Wednesday December 23rd, 2015

The exercise:

Write about: the spike.

I just realized that I didn't do any sort of countdown to Christmas this year. I guess that says a lot about how distracted and busy I've been lately. Oh well, just two more sleeps to go!

My sisters and their partners are arriving tomorrow evening, so the whole gang will be together for the holidays for the first time in... quite a while. I'm not sure exactly how long it's been, to be honest. But I am completely certain that I'm very much looking forward to it.

Also: I'm aware that I'm horrendously behind on comments again. I'm just not sure when I'm going to find/make time to do something about it. Sorry.

Mine:

This town has always been so safe. I grew up here. Spent my childhood wandering these streets, often by myself. I was never worried about my safety, was never given any reason to even think about it.

Lately, however, things have begun to change. The recent, sudden increase in violent crimes is startling. The people are growing fearful. The police have no leads - none, at least, that they are sharing with the public. Which is only making the citizens of my hometown all the more wary of leaving their houses after sundown.

The attacks have been random. Victims have had no consistent gender or age or even hair colour. The only feature that they share is that they were alone when they were assaulted. Well, that and there has yet to be so much as a single witness.

It is unnerving.

We are not used to this level of danger. In a small town like this one? Never. This sort of thing should be the sole domain of big cities. You live among so many people, you accept a certain amount of risk. You live in a place like this, you're supposed to find safety in your welcoming, protective neighbourhood.

I am left feeling sad and disappointed.

But what can I say? Times have been tough. And a man's gotta do what a man's gotta do to provide for his family. So I've done what I had to do.
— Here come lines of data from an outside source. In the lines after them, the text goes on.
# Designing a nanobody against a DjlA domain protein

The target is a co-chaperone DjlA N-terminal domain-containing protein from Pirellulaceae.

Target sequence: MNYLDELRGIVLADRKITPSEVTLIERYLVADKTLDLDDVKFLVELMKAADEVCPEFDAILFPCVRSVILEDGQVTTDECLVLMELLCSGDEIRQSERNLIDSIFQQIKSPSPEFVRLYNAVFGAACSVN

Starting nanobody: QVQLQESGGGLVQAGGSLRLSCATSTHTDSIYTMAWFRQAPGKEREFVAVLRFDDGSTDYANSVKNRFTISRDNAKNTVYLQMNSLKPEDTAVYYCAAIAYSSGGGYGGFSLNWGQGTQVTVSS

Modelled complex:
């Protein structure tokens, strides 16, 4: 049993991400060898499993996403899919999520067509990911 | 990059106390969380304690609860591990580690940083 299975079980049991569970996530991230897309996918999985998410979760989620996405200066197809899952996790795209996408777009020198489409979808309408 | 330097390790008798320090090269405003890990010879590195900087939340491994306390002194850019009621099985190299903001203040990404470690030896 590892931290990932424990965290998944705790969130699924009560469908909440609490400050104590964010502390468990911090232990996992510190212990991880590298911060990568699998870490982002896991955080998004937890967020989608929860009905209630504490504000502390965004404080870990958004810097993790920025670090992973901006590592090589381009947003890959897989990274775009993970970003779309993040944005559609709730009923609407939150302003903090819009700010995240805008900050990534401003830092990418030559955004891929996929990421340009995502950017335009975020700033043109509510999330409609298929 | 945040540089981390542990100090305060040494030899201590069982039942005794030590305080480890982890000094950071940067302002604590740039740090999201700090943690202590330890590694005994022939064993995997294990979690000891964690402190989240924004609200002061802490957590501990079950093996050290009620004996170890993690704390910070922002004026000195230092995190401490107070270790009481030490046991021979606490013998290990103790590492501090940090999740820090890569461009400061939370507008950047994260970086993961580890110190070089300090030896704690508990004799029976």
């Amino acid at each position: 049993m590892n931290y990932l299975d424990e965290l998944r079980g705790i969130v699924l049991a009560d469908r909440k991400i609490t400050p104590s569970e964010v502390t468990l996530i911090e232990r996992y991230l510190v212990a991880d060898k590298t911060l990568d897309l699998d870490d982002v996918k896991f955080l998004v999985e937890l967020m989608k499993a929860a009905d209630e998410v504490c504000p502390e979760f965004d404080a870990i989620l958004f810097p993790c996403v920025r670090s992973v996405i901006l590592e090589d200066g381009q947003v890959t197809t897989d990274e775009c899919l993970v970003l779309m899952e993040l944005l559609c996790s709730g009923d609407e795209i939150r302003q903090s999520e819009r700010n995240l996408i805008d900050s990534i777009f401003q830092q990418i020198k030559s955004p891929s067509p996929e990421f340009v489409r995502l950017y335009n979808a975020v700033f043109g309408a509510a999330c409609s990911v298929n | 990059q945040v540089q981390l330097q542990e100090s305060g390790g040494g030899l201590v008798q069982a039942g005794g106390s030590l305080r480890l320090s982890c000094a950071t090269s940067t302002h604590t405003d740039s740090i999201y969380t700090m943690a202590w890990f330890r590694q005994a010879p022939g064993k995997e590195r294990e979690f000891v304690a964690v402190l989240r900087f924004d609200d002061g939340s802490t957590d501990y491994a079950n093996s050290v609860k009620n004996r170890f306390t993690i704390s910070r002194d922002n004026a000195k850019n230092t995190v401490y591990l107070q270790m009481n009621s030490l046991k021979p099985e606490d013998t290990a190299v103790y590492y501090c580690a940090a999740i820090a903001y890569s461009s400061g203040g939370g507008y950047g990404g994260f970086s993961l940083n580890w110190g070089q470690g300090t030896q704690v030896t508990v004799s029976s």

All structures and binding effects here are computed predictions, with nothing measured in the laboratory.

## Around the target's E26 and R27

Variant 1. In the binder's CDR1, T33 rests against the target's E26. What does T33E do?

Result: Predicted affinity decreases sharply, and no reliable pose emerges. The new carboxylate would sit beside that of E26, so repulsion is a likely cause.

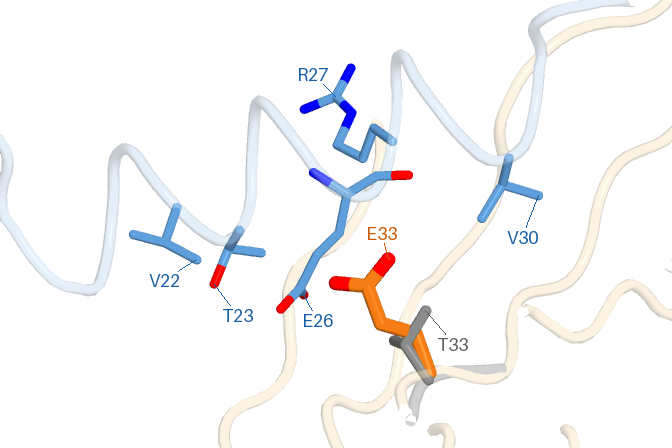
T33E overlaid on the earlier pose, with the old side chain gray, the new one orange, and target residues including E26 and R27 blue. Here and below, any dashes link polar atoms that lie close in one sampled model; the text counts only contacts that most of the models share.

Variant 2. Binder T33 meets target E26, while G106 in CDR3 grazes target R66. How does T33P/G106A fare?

And I will continue to do so until myself, and my family, are properly taken care of.

3 comments:

Greg said...

I like how matter-of-fact the narrator is, and the rather chilling denouement in the last paragraph, where nothing's exactly admitted, but the reader is left in no doubt as to what's now going on. I also rather like how the narrator's self-beliefs are conveyed by the very short one-paragraph lines; re-reading the tale a second time really drives home what that tells us.

In deference to your lack of time for comments, I shall conclude here.

Greg said...

Well, since you seem to be catching up on comments I guess I could add a tale here too: do say if this is making you more work that you were expecting though!

The spike
The air was still and warm, a smell of sun-baked earth lingering in it. The ceiling was a steel-and-glass mesh, arched upwards into a dome that lightly focussed the sunlight onto the floor below. The walls were painted the colour of goldenrod, and the windows – two rows even though the room itself probably rose four stories in total – had ochre borders. There was a dull drone from somewhere, like soporific bees pleased to have found a bed of heather.
"Where are we?" asked James. He looked around, and yawned; he couldn't help himself. He felt like sitting down, leaning against a wall and closing his eyes.
"This is the solar," said Thierry. "It's at the top of the spike."
"What? That can't be right, everyone knows that the spike was where all the torture chambers were. This is...," he looked around and spread his arms out, luxuriating in the dry heat, "blissful."
Thierry walked out towards the middle of the room, his eyes on the floor. About half-way there he stopped and kicked something that clinked.
"Chains," he said. "Manacles over here."
"What kind of torture involves sunbathing for a day?" James laughed.
"It's only nine o'clock," said Thierry, walking back. "You can feel how hot it is, right?" James nodded. "Well, it gets hotter and hotter and hotter until two pm, then it starts to cool down again. It'll be this temperature again somewhere around seven. Then it gets colder and colder and colder until the sun comes back up again."
James thought about this. Despite the warmth of the room he shivered suddenly. "Yeah ok," he said. "That doesn't sound so good after all."
"But you are right in a way," said Thierry. He turned, leading the way to the door and back down the spike. "The aristocracy used to come up here around this time to sunbathe and enjoy the heat and the screams of the tortured."
James swallowed. "That's why we got rid of them, right?"
"Them and the politicians."

Marc said...

Greg - thanks!

And I am very pleased that you've added a take on the prompt. I don't care how far behind I am on responding - please keep writing!

Great descriptions to set the scene in your opening. You created a very intriguing space and then quite neatly took care of the how and the why. Nicely done!